Что Шагал очень талантлив, – эта сторона видна сразу; но зачем он делает все эти странности? Отчего этот чудесно-написанный еврейский старец – зеленый? А у другого – красные и зеленые руки? У третьего на голове стоит совершенно такой же маленький еврейчик, лишь повернувшийся в другую сторону? У лошади виден в брюхе нерожденный жеребенок, а под копытами торчат две людских фигуры? У старухи отскочила голова и мчится ввысь, а безголовое тело стремительно спускается с высоты к корове, стоящей на крыше дома? А у девушки с букетом – к губам приник юноша, перекинутый в воздухе, через ее голову, словно кошка, подброшенная вверх? У вола – мужской сюртук и человеческие руки, и он сидит, раздумчиво облокотившись, меж двух свисающих с его плеч голых ног, принадлежащих, вероятно, той, в платке, бабьей голове, что, затылком вниз, плюет ему в рот? У человека, смотрящего сквозь окно на Париж, голова Януса – с лицом вперед и лицом назад, – и кошка, с девичьим обликом, глядит с подоконника на двух людей, лежащих, затылками друг к другу, возле Эйфелевой башни и ростом равных покосившимся многоэтажным домам окрест?
Что это – болезнь или озорство, то особенное эстетическое озорство молодости, художественное «рапенство», которым начинали свой творческий путь так много больших художников?
Может быть все, что сейчас требуется по отношению к Шагалу, – это только простить ему нынешние дерзости ради его большого будущего? Или есть еще какая-то третья точка зрения, с которой открывается иной «вид на Шагала», где его теперешнее творчество – уже не сумасшествие и не пускание пыли в глаза, а художественно оправдано и психологически убедительно в своих житейских несообразностях, и где вопросы людей неискушенных: – «Зачем он это делает?» – мы, зрители, «пришедшие к Шагалу», будем встречать с таким же большим изумлением, с каким глядит сам Шагал на посетителей выставки, сыплющих у его картин своими: «для чего» и «к чему»?
Да, именно так!
3
Сближение с Шагалом трудно тем, что необходимо одолеть его противоречия, уметь синтезировать их, найти за стремящимися в разные стороны элементами его искусства единый стержень и общенаправляющую силу, верховную для всего множества пестрых частей.

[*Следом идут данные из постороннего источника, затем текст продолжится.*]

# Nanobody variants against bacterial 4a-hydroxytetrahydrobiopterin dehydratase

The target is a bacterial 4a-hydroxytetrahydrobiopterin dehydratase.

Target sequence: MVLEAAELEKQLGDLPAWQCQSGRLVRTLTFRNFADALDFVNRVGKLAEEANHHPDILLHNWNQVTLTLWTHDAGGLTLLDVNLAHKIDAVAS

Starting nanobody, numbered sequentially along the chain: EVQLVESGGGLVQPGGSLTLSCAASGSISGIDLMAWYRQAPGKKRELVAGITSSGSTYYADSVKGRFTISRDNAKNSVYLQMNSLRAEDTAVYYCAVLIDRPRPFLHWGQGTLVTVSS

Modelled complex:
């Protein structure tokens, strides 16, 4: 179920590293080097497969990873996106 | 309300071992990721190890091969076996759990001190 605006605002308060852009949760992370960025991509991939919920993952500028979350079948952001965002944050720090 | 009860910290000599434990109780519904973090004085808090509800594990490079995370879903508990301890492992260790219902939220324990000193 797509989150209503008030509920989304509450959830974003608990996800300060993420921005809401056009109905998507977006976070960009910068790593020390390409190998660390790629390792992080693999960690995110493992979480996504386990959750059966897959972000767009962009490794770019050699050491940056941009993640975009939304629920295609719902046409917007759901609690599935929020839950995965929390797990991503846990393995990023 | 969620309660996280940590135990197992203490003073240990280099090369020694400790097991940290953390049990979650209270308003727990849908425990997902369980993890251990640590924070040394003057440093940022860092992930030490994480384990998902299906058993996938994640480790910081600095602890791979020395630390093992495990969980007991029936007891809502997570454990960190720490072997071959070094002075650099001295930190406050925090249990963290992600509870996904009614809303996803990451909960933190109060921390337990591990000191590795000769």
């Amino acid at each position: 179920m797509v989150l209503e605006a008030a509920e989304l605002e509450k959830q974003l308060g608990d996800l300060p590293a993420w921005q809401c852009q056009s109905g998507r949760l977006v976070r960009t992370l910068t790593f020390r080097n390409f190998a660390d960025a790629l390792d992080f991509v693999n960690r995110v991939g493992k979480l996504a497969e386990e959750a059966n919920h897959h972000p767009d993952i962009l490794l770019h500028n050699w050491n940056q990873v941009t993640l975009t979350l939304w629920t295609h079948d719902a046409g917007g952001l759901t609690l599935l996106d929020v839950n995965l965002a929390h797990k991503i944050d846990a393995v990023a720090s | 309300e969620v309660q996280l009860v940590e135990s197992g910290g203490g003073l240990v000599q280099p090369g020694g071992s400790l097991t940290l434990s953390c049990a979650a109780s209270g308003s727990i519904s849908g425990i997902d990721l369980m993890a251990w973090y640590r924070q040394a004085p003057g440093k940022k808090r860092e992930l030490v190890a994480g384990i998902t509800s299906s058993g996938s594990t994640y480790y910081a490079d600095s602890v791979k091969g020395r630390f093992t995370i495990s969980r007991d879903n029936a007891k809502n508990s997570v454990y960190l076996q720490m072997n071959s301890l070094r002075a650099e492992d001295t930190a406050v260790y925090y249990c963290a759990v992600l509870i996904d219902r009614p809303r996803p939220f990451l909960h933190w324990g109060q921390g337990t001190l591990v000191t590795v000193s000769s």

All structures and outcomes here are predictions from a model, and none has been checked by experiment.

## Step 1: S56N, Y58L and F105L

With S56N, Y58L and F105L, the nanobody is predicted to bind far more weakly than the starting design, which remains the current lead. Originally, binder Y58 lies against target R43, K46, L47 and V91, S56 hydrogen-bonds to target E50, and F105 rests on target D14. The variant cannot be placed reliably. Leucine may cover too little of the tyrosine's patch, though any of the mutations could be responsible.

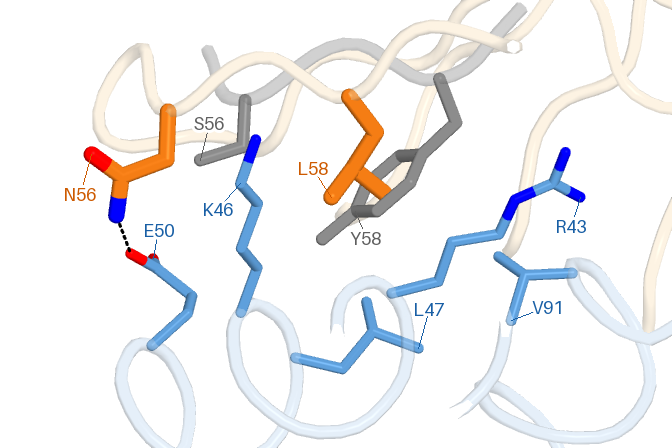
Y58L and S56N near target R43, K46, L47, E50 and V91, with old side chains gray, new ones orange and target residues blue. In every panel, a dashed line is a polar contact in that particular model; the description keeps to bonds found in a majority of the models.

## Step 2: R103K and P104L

Шагал – бытовик, но и Шагал – визионер; Шагал – рассказчик, но и Шагал – философ; русский еврей – хасид, но и выученик французского модернизма; но и, наконец, вообще некий космополитический фантаст, несущийся, как колдун на помеле, над земным шаром и в стремительном полете увлекающий вослед себе множество разных частиц множества разных жизней, роем оседающих на его полотна, когда наступают часы раздумий и творчества, и пластически претворяется в образы и краски текучая и вихреная стихия шагаловских видений.